Logo JawaPos
Author avatar - Image
Jumat, 22 Juli 2022 | 01.20 WIB

Inflasi Tetap Terjaga, BI Tahan BI Rate di Level 3,5 Persen

Gubernur Bank Indonesia (BI) Perry Warjiyo Dery Ridwansah/ JawaPos.com - Image

Gubernur Bank Indonesia (BI) Perry Warjiyo Dery Ridwansah/ JawaPos.com

JawaPos.com - Bank Indonesia (BI) dalam Rapat Dewan Gubernur (RDG) pada 20-21 Juli 2022 memutuskan untuk kembali mempertahankan suku bunga acuan alias BI-7 Day Reverse Repo Rate (BI7DRR) di level 3,5 persen karena inflasi inti masih terjaga.

Selain itu, bank sentral turut mempertahankan suku bunga deposit facility sebesar 2,75 persen dan suku bunga lending facility di level 4,25 persen.

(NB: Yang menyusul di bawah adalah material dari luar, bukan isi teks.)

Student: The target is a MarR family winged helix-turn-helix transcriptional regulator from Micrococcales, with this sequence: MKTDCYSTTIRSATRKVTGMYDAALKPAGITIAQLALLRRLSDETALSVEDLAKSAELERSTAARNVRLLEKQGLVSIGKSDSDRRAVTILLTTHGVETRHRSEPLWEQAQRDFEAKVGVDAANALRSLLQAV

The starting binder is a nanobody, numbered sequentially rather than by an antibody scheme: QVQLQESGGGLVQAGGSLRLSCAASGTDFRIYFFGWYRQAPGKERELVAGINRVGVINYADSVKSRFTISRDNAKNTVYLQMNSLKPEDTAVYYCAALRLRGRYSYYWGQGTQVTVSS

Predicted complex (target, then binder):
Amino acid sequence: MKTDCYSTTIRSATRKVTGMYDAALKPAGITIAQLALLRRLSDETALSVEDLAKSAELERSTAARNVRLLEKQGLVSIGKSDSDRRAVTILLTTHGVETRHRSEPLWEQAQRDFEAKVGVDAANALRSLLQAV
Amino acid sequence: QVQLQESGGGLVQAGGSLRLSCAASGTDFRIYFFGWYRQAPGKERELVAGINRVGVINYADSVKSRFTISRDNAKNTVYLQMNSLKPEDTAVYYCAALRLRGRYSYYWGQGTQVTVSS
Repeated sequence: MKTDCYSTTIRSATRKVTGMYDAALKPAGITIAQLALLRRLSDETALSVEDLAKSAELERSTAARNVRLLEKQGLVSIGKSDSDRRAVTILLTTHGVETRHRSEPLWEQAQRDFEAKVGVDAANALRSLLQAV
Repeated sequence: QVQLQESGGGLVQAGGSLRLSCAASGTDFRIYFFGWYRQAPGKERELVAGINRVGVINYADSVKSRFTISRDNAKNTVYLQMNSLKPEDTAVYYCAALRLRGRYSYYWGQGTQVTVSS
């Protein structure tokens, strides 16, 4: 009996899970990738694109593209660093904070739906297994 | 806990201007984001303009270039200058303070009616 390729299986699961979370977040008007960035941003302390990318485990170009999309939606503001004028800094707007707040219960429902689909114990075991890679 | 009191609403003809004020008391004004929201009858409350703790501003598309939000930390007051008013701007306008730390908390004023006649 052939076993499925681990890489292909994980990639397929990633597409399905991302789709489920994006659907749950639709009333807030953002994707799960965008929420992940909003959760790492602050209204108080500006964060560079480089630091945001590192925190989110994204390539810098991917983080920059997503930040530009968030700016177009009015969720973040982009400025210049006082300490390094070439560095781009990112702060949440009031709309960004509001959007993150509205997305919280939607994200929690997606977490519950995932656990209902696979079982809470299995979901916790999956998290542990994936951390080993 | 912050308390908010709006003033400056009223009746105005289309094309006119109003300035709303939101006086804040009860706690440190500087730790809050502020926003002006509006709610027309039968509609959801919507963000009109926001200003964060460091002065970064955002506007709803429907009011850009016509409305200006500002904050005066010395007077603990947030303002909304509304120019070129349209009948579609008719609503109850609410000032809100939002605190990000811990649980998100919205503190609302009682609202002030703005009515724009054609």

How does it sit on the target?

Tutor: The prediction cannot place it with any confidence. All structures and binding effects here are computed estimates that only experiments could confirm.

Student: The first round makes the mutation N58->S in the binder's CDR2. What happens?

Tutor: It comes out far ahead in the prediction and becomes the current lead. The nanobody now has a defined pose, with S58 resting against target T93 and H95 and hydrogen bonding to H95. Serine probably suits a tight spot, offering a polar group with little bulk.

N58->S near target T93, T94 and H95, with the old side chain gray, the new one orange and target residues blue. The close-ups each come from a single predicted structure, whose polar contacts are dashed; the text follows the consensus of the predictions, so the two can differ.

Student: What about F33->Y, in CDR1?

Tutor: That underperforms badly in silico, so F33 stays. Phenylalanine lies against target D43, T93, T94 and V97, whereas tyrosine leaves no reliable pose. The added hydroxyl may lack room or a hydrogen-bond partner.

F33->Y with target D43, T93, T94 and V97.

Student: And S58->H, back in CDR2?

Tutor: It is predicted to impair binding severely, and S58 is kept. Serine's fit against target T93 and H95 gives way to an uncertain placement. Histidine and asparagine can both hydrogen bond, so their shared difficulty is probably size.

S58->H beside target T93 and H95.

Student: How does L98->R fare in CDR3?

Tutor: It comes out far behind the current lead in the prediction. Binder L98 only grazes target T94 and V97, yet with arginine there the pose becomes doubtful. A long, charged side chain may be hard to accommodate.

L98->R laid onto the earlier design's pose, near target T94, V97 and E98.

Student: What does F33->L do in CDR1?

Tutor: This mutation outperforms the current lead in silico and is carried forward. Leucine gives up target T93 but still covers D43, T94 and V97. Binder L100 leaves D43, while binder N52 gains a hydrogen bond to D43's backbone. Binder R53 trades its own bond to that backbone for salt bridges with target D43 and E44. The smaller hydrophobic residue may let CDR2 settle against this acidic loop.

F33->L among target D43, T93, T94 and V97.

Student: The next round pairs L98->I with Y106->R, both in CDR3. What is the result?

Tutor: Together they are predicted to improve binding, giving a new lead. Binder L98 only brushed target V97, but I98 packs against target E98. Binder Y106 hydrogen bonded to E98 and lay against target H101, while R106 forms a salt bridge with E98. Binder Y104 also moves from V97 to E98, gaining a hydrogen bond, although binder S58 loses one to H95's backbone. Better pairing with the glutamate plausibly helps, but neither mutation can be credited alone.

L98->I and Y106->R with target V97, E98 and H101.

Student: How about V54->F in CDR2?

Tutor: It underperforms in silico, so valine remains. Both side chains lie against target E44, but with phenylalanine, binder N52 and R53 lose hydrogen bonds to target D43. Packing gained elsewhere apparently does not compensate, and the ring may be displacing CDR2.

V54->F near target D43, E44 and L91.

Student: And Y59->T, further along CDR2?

"Keputusan ini konsisten dengan perkiraan inflasi inti yang masih terjaga di tengah risiko dampak perlambatan ekonomi global terhadap pertumbuhan ekonomi dalam negeri," kata Gubernur BI Perry Warjiyo dalam konferensi pers hasil RDG bulan Juli 2022 dengan cakupan triwulanan yang dipantau secara daring di Jakarta, Kamis.

Kendati begitu, BI terus mewaspadai risiko kenaikan ekspektasi inflasi dan inflasi inti ke depan, serta memperkuat respons bauran kebijakan moneter yang diperlukan, baik melalui stabilisasi nilai tukar rupiah, penguatan operasi moneter, dan suku bunga.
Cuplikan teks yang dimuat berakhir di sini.